* WHAT YOU WILL DO *
Show, from the entries below, every line in which "Interviewer" appears.

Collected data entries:

○ ○ ○

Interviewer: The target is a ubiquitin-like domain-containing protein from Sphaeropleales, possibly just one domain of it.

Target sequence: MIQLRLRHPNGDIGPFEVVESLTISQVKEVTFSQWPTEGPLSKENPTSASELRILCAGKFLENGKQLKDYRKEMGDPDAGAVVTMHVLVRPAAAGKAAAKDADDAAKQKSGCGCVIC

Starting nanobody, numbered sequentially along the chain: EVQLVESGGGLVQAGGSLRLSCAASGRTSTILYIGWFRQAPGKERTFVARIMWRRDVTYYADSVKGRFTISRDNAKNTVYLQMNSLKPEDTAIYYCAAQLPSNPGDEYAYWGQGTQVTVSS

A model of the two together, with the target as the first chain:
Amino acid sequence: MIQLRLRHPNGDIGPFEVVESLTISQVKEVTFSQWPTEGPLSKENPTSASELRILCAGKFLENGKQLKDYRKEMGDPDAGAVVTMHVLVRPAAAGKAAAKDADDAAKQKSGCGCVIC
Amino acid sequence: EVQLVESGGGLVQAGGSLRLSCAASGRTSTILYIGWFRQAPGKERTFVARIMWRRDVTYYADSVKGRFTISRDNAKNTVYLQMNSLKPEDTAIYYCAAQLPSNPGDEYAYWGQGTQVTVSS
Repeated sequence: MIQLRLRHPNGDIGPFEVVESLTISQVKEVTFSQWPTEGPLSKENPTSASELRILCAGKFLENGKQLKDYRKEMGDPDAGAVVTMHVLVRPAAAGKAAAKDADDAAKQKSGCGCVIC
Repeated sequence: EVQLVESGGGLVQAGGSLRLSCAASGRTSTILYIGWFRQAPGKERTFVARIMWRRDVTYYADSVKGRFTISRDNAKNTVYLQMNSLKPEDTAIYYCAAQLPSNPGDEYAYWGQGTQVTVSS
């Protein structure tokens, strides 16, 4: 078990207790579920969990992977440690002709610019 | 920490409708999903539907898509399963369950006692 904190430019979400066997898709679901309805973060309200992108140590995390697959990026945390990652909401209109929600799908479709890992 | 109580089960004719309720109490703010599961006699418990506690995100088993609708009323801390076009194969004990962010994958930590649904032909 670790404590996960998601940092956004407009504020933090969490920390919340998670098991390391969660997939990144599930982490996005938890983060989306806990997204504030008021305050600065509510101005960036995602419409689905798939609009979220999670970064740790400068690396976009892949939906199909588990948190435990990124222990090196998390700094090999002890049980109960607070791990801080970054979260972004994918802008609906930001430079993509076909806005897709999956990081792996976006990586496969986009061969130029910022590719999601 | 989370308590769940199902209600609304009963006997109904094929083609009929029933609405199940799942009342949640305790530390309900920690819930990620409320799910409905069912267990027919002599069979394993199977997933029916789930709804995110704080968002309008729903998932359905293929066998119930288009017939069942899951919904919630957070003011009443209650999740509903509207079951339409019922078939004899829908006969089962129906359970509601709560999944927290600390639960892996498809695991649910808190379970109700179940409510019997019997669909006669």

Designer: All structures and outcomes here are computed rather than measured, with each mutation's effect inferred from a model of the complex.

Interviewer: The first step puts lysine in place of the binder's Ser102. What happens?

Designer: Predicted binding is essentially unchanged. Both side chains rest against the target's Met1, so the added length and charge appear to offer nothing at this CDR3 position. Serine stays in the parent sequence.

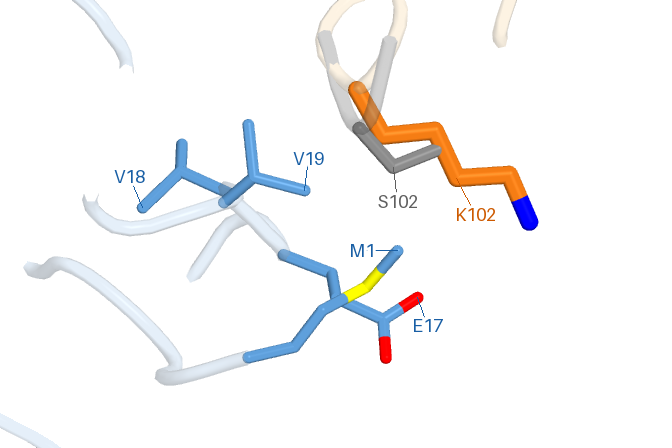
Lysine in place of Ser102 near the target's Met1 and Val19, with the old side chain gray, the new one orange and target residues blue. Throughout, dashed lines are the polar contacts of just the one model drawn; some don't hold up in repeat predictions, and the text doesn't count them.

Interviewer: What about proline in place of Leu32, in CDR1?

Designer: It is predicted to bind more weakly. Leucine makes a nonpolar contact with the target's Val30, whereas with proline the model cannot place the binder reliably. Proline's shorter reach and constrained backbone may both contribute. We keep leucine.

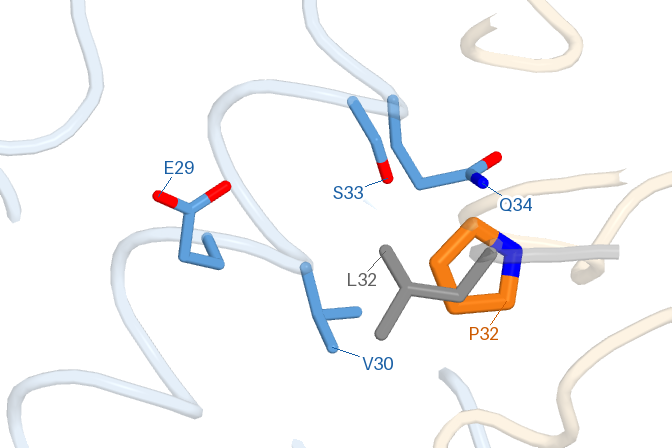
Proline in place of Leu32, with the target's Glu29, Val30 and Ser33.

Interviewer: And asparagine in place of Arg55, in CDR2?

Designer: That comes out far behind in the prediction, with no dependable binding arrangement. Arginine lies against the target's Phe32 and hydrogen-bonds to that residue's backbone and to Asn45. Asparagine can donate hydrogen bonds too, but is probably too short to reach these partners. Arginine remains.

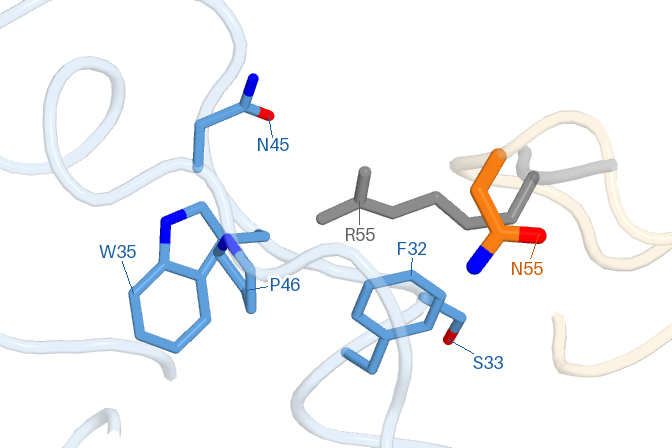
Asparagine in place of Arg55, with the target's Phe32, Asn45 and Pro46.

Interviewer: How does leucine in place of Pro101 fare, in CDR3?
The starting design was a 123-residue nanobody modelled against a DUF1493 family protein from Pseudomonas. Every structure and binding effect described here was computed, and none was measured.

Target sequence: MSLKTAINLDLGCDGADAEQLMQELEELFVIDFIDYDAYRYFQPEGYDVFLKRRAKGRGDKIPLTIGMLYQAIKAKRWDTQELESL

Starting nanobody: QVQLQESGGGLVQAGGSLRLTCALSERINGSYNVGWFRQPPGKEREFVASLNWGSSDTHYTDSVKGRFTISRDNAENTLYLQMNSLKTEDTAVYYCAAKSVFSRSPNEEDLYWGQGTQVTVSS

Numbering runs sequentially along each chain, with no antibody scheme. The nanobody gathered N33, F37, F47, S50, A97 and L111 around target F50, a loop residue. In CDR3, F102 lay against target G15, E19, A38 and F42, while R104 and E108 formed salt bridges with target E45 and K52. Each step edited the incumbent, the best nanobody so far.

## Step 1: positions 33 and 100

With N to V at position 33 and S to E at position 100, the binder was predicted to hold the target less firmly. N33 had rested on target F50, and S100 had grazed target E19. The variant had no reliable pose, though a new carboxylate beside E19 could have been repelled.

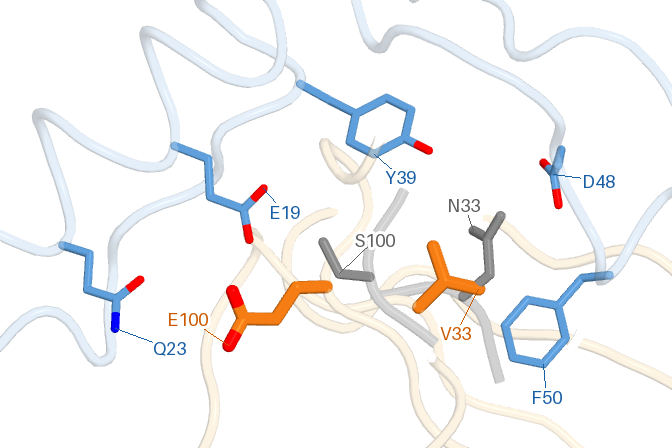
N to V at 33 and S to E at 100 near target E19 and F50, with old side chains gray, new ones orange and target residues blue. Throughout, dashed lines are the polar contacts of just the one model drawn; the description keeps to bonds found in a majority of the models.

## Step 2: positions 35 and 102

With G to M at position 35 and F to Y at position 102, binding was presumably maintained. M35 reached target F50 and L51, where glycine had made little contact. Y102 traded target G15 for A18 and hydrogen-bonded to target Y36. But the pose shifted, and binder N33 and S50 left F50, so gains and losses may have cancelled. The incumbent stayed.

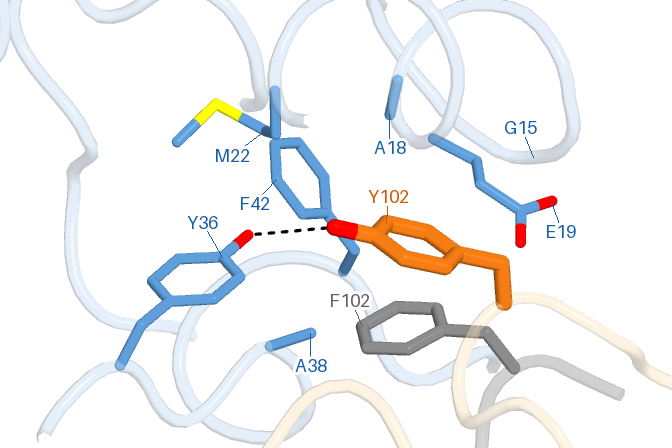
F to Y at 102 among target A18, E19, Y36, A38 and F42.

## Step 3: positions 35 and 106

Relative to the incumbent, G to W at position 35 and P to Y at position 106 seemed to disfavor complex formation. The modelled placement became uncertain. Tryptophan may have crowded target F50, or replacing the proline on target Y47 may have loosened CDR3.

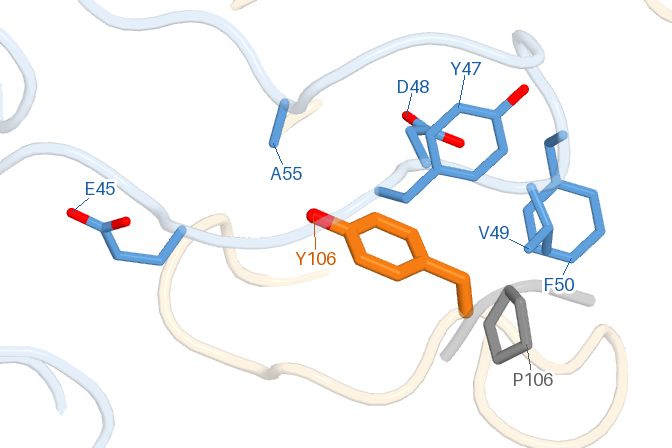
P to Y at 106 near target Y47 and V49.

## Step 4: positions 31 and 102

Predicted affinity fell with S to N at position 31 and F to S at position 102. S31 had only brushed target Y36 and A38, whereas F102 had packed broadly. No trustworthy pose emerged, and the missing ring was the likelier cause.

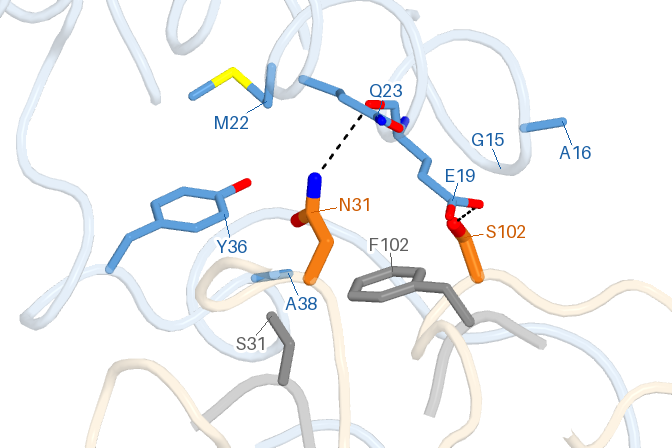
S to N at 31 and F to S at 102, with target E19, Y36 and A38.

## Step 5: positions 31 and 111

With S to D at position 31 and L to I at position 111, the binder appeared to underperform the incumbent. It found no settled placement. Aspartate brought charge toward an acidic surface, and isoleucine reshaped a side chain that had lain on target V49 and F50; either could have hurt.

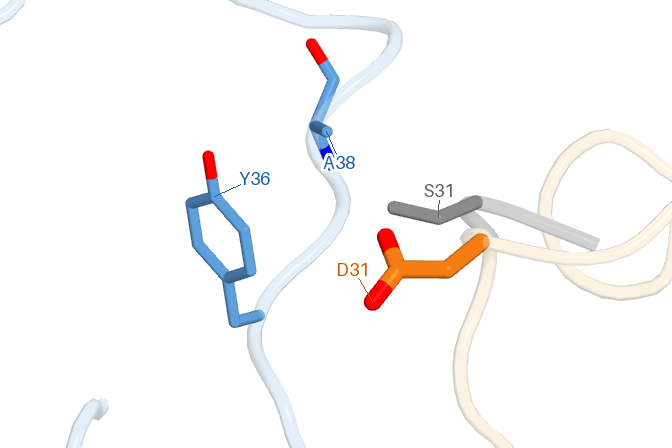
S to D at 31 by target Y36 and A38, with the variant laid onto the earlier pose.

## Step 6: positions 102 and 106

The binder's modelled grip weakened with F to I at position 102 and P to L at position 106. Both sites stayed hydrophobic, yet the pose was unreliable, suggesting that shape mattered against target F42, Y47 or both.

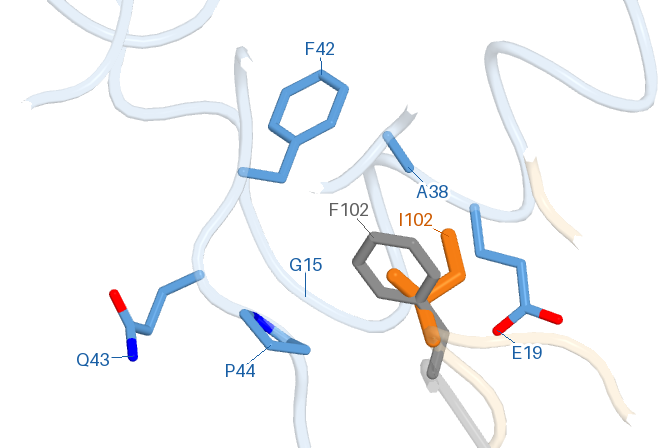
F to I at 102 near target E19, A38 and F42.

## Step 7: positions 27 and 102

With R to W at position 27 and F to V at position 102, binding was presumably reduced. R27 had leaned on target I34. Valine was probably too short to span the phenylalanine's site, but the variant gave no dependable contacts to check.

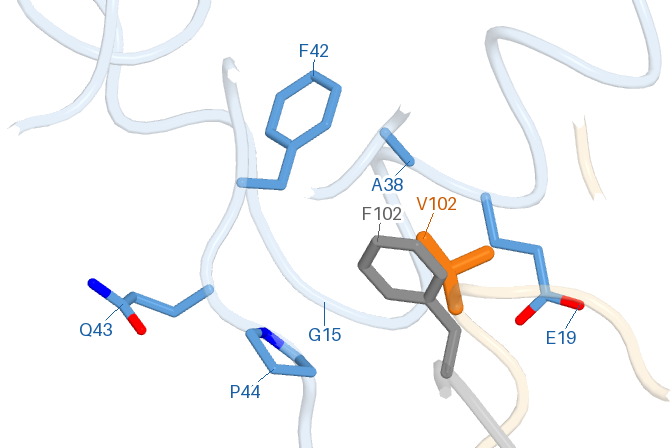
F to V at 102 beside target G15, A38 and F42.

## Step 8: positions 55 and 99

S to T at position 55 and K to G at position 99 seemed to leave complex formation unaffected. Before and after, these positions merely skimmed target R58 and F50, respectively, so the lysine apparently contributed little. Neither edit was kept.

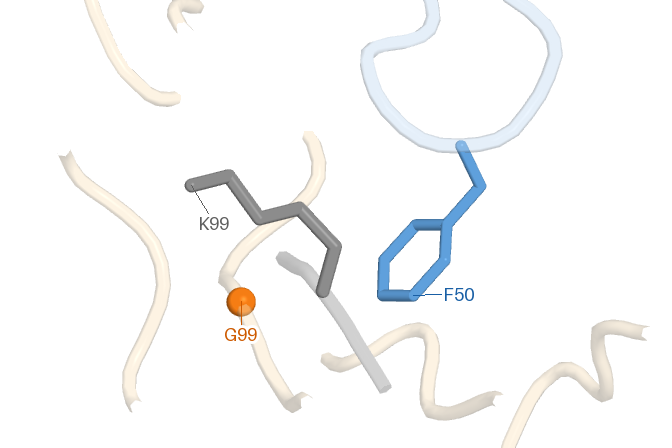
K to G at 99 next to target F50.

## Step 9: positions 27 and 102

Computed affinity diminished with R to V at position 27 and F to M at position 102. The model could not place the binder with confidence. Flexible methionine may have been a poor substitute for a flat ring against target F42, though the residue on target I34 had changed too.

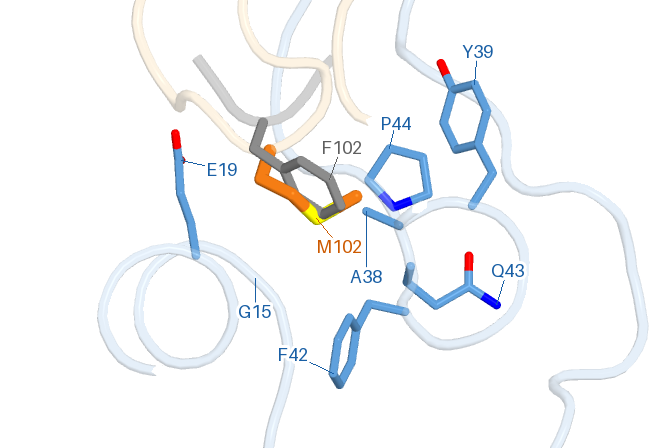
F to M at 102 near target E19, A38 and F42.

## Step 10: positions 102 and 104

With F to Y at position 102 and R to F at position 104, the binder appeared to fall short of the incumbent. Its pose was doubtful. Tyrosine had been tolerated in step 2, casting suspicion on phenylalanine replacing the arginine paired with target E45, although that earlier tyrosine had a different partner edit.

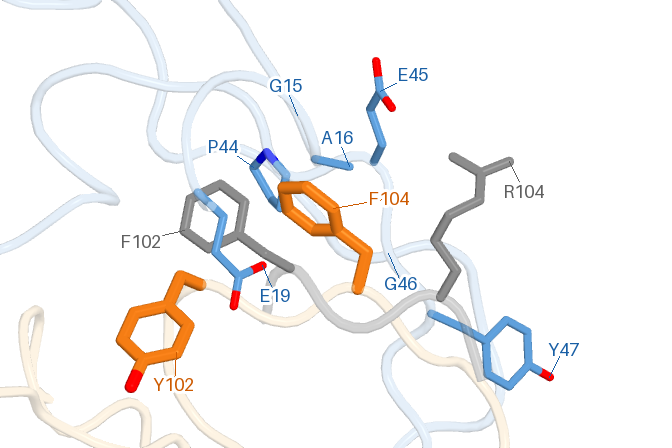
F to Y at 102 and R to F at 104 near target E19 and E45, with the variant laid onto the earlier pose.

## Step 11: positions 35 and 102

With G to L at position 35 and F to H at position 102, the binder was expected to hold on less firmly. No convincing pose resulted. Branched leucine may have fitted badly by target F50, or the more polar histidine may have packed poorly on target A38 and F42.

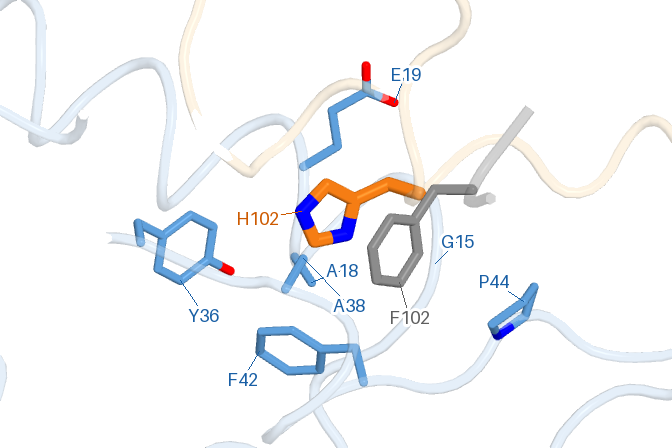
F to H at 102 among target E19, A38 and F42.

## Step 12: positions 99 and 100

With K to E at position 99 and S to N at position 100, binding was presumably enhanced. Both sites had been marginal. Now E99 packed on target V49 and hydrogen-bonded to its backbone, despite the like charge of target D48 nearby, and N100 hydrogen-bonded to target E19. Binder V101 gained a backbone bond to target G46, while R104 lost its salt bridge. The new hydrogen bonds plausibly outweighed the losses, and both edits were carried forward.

○ ○ ○

* RESPONSE TO THE EXERCISE *
Interviewer: The target is a ubiquitin-like domain-containing protein from Sphaeropleales, possibly just one domain of it.
Interviewer: The first step puts lysine in place of the binder's Ser102. What happens?
Interviewer: What about proline in place of Leu32, in CDR1?
Interviewer: And asparagine in place of Arg55, in CDR2?
Interviewer: How does leucine in place of Pro101 fare, in CDR3?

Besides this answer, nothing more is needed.